Summary
Angelina Allende emerges as a figure of profound pathos, the daughter of a quixotic visionary whose architectural ambitions for the hamlet of Anne's Bridge devolved into a spectral wasteland of fiscal ruin and personal despair. Following her father's self-inflicted quietus, Angelina is thrust into the predatory maw of Manhattan, ensnared by the duplicitous machinations of two men: Bink, an aging libertine, and Wolver, his opportunistic accomplice. This urban odyssey culminates in a violent restaurant tableau where Wolver’s bullet strikes Bink, yet the legal apparatus, indifferent and blind, brands Angelina the culprit.
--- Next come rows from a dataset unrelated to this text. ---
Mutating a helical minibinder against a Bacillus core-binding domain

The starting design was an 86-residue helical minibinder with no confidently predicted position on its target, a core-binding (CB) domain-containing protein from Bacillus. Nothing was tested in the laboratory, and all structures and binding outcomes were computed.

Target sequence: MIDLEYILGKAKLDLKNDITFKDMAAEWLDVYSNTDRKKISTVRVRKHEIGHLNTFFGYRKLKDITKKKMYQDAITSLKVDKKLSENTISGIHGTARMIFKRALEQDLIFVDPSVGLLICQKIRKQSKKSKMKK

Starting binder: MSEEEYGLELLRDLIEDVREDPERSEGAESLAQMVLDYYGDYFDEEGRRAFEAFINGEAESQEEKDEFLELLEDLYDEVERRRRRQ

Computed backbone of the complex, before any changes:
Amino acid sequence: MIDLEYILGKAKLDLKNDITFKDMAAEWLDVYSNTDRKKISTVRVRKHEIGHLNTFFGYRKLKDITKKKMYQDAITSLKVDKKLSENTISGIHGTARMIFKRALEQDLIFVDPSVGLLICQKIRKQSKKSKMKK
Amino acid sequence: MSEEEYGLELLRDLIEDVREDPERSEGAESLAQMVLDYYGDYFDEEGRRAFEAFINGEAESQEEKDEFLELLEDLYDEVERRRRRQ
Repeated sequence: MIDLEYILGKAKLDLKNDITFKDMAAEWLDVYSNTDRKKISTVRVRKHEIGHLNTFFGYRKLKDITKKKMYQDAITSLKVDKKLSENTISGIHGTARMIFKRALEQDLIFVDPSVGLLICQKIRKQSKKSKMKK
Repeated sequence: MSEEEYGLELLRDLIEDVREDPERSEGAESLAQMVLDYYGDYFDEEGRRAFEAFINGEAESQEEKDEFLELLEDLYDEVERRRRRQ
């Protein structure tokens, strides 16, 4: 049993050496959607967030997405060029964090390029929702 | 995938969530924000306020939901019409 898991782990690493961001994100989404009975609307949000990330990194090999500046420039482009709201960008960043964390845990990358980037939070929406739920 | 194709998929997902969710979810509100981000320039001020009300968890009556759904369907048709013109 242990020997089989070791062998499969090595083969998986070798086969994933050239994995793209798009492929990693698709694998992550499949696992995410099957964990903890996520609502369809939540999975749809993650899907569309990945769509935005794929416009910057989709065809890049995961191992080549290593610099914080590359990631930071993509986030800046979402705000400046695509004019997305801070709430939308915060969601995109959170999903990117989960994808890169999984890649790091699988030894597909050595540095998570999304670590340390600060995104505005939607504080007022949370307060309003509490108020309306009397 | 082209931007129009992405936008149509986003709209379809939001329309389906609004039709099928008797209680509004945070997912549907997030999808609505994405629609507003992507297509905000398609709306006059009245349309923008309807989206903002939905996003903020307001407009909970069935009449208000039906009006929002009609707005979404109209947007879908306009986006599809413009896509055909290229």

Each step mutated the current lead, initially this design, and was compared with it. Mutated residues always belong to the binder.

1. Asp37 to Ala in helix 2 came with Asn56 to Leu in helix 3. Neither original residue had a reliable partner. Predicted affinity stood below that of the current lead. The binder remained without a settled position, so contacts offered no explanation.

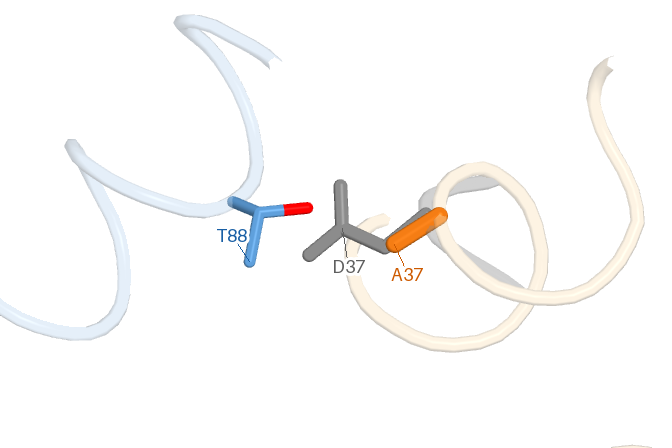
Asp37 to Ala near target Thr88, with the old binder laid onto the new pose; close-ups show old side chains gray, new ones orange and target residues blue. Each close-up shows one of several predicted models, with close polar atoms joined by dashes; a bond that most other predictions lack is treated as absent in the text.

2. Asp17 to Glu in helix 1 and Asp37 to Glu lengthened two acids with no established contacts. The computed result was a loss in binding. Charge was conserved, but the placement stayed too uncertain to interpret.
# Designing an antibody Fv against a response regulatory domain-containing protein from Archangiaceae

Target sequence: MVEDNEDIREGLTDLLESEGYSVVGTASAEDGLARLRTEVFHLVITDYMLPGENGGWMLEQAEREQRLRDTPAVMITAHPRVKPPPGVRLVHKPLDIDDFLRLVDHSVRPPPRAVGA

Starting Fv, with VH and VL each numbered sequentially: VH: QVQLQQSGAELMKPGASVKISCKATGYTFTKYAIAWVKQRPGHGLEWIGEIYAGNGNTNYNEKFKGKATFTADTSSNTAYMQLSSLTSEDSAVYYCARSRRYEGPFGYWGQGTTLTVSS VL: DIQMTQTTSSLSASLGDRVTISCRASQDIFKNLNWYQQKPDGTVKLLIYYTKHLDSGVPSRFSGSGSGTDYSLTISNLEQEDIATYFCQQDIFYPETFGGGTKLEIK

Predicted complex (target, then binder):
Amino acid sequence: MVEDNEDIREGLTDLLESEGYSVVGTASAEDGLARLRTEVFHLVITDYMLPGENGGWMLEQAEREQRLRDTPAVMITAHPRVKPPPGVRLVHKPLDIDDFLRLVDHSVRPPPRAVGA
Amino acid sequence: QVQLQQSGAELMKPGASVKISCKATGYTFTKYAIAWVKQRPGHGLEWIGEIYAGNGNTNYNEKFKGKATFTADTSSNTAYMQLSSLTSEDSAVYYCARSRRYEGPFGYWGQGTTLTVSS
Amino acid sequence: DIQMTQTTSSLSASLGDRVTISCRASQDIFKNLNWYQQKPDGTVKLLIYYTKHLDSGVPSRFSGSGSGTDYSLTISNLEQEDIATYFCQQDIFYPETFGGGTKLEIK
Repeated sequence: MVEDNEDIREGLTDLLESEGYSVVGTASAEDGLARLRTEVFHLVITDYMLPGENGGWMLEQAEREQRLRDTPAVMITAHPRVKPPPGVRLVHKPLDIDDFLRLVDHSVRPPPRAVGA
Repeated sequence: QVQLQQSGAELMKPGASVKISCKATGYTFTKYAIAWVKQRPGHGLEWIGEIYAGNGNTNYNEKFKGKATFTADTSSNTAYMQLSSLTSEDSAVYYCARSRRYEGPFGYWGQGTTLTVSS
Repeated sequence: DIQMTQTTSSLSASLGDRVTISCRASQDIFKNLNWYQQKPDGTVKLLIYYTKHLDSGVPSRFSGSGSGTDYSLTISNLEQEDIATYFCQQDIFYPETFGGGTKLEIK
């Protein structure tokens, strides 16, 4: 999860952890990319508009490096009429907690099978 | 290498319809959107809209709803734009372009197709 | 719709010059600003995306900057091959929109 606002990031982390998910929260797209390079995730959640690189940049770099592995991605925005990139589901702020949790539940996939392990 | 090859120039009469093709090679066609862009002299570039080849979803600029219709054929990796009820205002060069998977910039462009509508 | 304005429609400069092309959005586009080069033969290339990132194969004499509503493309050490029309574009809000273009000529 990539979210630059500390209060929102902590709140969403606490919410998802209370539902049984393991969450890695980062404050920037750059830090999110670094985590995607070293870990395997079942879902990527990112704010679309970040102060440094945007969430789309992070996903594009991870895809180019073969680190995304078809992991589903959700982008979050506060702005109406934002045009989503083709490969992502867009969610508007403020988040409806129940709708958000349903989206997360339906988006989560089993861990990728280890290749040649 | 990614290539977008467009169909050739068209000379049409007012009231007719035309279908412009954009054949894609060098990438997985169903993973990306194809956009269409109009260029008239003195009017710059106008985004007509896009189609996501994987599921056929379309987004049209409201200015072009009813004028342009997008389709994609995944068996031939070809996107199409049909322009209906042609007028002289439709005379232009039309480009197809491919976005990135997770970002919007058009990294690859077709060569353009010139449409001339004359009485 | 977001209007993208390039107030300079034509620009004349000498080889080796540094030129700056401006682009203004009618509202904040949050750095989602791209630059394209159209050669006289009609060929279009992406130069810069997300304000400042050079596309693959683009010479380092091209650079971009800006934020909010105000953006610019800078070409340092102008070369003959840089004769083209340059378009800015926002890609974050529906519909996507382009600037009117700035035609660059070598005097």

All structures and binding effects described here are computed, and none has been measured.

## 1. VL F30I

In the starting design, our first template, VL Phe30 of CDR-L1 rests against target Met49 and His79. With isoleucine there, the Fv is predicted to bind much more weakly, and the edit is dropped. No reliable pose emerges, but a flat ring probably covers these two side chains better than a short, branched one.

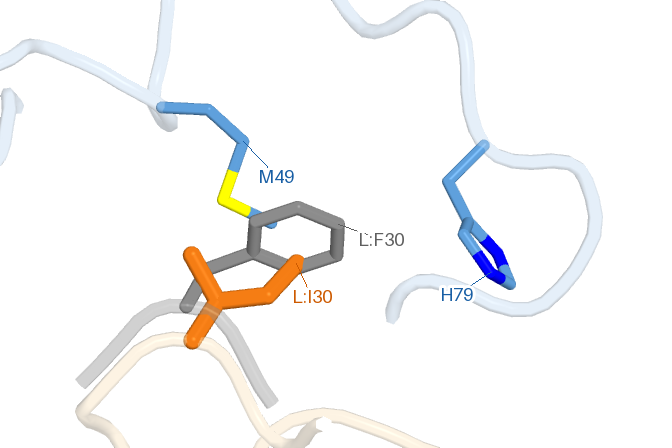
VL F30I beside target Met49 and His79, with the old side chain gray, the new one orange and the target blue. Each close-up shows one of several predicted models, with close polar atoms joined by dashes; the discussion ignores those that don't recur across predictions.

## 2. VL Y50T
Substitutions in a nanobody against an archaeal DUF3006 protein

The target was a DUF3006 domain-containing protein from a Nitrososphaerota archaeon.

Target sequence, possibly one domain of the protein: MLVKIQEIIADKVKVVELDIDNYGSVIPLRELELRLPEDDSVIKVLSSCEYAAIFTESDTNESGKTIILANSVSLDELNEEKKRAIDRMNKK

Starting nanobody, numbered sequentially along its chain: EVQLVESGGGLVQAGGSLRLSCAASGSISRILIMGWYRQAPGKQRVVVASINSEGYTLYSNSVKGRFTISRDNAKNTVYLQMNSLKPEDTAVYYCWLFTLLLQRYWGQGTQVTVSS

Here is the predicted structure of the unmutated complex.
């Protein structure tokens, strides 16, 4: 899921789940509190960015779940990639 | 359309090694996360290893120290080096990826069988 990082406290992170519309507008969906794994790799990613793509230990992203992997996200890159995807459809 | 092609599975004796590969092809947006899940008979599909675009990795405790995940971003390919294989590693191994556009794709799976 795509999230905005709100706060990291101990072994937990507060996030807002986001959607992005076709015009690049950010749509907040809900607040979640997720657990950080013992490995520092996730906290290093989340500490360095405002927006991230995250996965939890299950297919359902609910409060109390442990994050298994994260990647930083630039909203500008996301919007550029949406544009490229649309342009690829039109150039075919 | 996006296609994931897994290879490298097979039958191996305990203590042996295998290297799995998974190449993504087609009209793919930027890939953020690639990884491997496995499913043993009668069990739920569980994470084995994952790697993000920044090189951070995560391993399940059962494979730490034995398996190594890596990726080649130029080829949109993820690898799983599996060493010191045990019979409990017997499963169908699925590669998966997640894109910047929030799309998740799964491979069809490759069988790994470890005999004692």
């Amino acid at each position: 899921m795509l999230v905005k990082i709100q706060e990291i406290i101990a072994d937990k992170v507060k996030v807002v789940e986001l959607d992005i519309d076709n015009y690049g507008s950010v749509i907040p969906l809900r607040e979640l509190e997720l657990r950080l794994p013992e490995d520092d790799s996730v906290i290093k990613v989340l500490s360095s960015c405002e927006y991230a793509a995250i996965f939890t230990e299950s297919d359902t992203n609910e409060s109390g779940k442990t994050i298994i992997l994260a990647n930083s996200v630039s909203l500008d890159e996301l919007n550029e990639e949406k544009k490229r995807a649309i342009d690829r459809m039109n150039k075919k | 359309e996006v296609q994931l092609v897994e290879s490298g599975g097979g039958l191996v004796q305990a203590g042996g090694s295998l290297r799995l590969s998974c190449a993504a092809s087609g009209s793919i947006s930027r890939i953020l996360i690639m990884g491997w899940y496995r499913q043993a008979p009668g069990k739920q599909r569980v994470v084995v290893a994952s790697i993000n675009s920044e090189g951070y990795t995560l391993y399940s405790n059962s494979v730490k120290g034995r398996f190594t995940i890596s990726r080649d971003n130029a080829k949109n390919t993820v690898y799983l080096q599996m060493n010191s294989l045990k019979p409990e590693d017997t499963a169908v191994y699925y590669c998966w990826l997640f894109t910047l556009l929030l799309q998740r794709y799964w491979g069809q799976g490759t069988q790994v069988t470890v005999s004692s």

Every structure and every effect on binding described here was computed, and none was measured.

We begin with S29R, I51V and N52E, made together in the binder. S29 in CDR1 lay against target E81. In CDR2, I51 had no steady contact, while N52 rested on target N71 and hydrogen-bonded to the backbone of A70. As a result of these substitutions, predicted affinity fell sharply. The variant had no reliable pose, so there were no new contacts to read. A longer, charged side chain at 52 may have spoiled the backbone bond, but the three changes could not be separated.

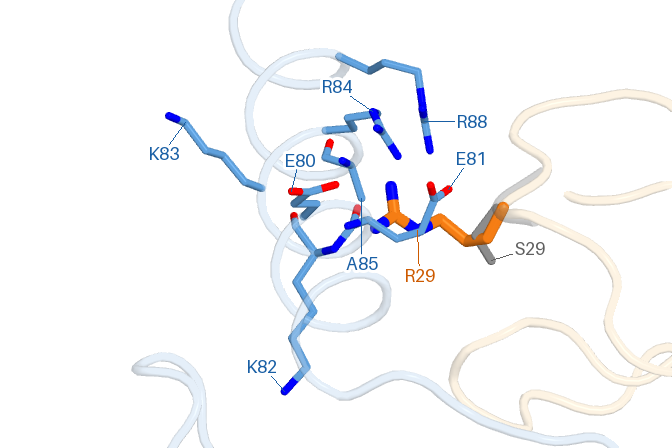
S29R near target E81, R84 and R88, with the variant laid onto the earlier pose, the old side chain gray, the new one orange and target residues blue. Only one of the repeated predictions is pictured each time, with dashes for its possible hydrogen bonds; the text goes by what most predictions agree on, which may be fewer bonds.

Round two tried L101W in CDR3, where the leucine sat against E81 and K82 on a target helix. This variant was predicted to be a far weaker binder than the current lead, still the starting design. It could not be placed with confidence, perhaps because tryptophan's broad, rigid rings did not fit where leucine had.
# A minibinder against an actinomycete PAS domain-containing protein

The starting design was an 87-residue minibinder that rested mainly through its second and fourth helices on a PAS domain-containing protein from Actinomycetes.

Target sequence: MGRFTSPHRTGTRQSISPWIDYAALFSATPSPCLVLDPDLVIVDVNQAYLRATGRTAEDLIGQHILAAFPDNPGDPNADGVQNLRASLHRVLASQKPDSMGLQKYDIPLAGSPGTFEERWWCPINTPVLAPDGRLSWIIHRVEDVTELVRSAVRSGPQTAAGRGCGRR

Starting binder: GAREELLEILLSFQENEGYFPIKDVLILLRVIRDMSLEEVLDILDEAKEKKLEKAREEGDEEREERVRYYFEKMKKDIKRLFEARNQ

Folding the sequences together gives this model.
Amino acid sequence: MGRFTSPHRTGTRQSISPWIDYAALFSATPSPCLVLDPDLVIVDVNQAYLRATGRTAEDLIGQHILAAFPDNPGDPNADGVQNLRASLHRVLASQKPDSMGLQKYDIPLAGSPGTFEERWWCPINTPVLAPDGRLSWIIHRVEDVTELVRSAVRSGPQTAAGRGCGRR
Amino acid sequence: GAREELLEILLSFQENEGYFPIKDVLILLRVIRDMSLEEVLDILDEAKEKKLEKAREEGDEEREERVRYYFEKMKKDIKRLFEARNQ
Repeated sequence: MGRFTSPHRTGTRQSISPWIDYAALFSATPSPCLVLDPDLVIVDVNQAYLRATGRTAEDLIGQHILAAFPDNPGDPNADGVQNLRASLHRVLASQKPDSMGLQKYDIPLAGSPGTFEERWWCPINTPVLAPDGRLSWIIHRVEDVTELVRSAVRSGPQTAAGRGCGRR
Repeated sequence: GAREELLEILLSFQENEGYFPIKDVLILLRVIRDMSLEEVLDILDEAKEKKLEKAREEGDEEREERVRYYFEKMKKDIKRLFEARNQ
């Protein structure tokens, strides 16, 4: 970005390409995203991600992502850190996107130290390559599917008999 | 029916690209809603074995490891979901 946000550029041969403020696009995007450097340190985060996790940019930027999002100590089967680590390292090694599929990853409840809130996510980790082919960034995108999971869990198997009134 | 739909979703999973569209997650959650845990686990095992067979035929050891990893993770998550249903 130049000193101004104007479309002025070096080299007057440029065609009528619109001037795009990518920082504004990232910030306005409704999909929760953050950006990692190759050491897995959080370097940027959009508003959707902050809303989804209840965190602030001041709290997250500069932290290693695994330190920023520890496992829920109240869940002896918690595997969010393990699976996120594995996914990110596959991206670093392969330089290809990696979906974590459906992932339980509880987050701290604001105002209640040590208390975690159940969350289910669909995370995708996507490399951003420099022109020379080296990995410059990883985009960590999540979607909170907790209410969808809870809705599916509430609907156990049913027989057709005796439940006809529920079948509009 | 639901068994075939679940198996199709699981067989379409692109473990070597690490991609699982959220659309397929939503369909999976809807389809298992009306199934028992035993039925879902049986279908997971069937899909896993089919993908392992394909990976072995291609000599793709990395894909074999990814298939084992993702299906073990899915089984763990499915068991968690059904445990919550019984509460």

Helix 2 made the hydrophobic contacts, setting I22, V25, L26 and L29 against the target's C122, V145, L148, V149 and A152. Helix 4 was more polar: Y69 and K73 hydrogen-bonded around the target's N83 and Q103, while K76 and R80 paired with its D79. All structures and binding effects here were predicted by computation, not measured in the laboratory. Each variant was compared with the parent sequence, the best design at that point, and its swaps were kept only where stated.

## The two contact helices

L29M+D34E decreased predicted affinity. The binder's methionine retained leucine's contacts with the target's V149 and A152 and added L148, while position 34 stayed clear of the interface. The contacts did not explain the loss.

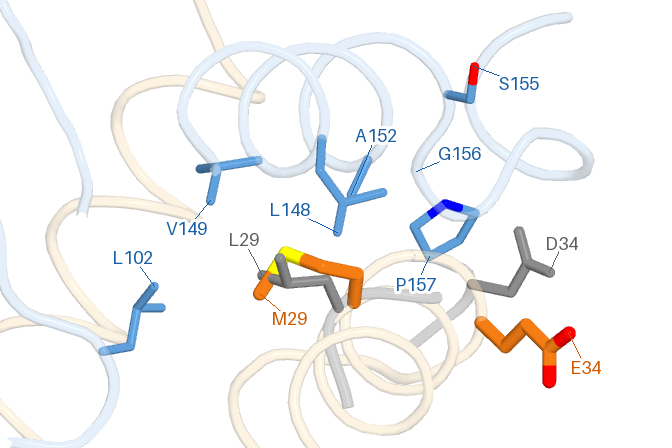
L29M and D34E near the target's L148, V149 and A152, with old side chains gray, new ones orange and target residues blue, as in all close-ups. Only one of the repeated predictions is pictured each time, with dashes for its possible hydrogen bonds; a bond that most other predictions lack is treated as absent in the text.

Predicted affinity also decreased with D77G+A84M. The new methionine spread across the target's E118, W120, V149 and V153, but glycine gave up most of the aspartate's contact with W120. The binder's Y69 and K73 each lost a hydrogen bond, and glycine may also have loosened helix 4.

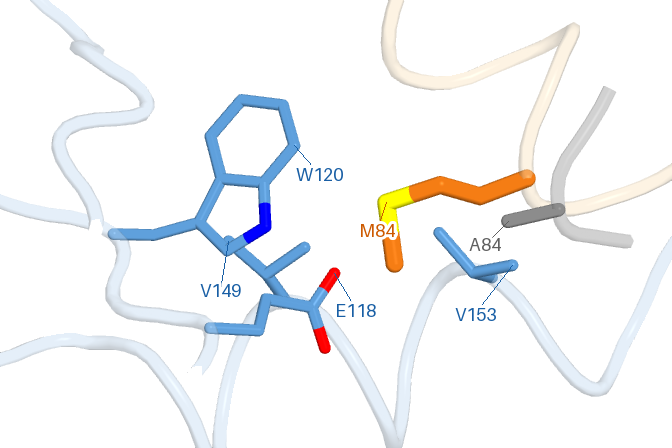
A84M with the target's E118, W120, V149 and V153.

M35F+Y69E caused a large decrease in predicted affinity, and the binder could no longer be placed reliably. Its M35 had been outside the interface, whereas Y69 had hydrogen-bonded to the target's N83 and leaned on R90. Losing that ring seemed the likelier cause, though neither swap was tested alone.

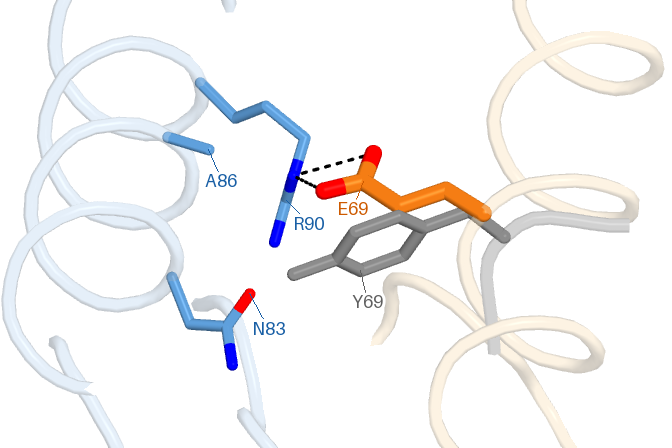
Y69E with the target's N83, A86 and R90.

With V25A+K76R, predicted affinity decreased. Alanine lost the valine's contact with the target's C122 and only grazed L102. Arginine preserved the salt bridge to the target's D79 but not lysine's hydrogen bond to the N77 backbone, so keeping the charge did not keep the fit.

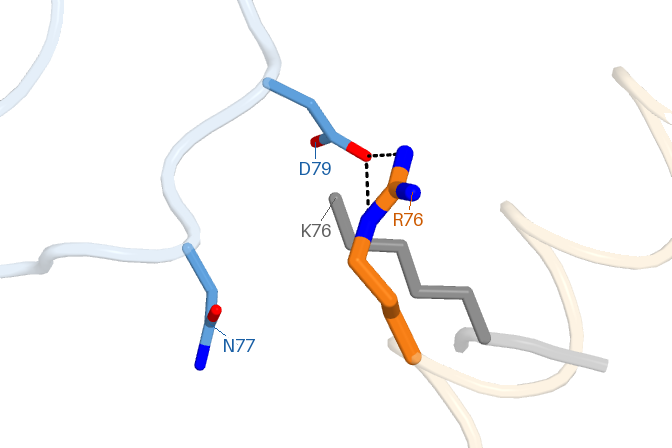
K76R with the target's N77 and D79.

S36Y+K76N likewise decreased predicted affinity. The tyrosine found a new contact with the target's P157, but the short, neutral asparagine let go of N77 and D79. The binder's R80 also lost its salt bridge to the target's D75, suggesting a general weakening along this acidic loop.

Her subsequent three-year sequestration in a reformatory serves as a crucible, refining her spirit before her return to the skeletal remains of her patrimony. The arrival of James Deane, a boarder in her desolate home, precipitates a slow-burning romance that eventually dismantles the scaffold of lies surrounding her conviction, facilitating a hard-won liberation and the restoration of her shattered social standing.
Synopsis
The story is of Angelina Allende, who is left an orphan by the suicide of her father, a real-estate visionary who has beggared not only himself but his friends in a vain attempt to "boom" the deserted hamlet of Anne's Bridge. Receiving news of his death, Angelina returns home, where she is presently inveigled into a trip to New York by two men, one of whom wants the property and the other of whom wants Angelina. In a restaurant scene which follows, Bink, the elder of the conspirators, makes advances to Angelina, is repulsed and then is shot by Wolver his fellow conspirator. The police enter, Angelina is accused of the shooting, and she is sentenced at length to a three-years' term in a home for delinquent girls. Emerging at the expiration of her sentence, she returns to Anne's Bridge. Here, in the lonely days that follow, she advertises for boarders and is at last rewarded by the appearance of James Deane. It is here that the love story begins; and it progresses until Angelina is cleared, through Deane's efforts, and, finally, is free to marry him. - New York Dramatic Mirror, November 10, 1917.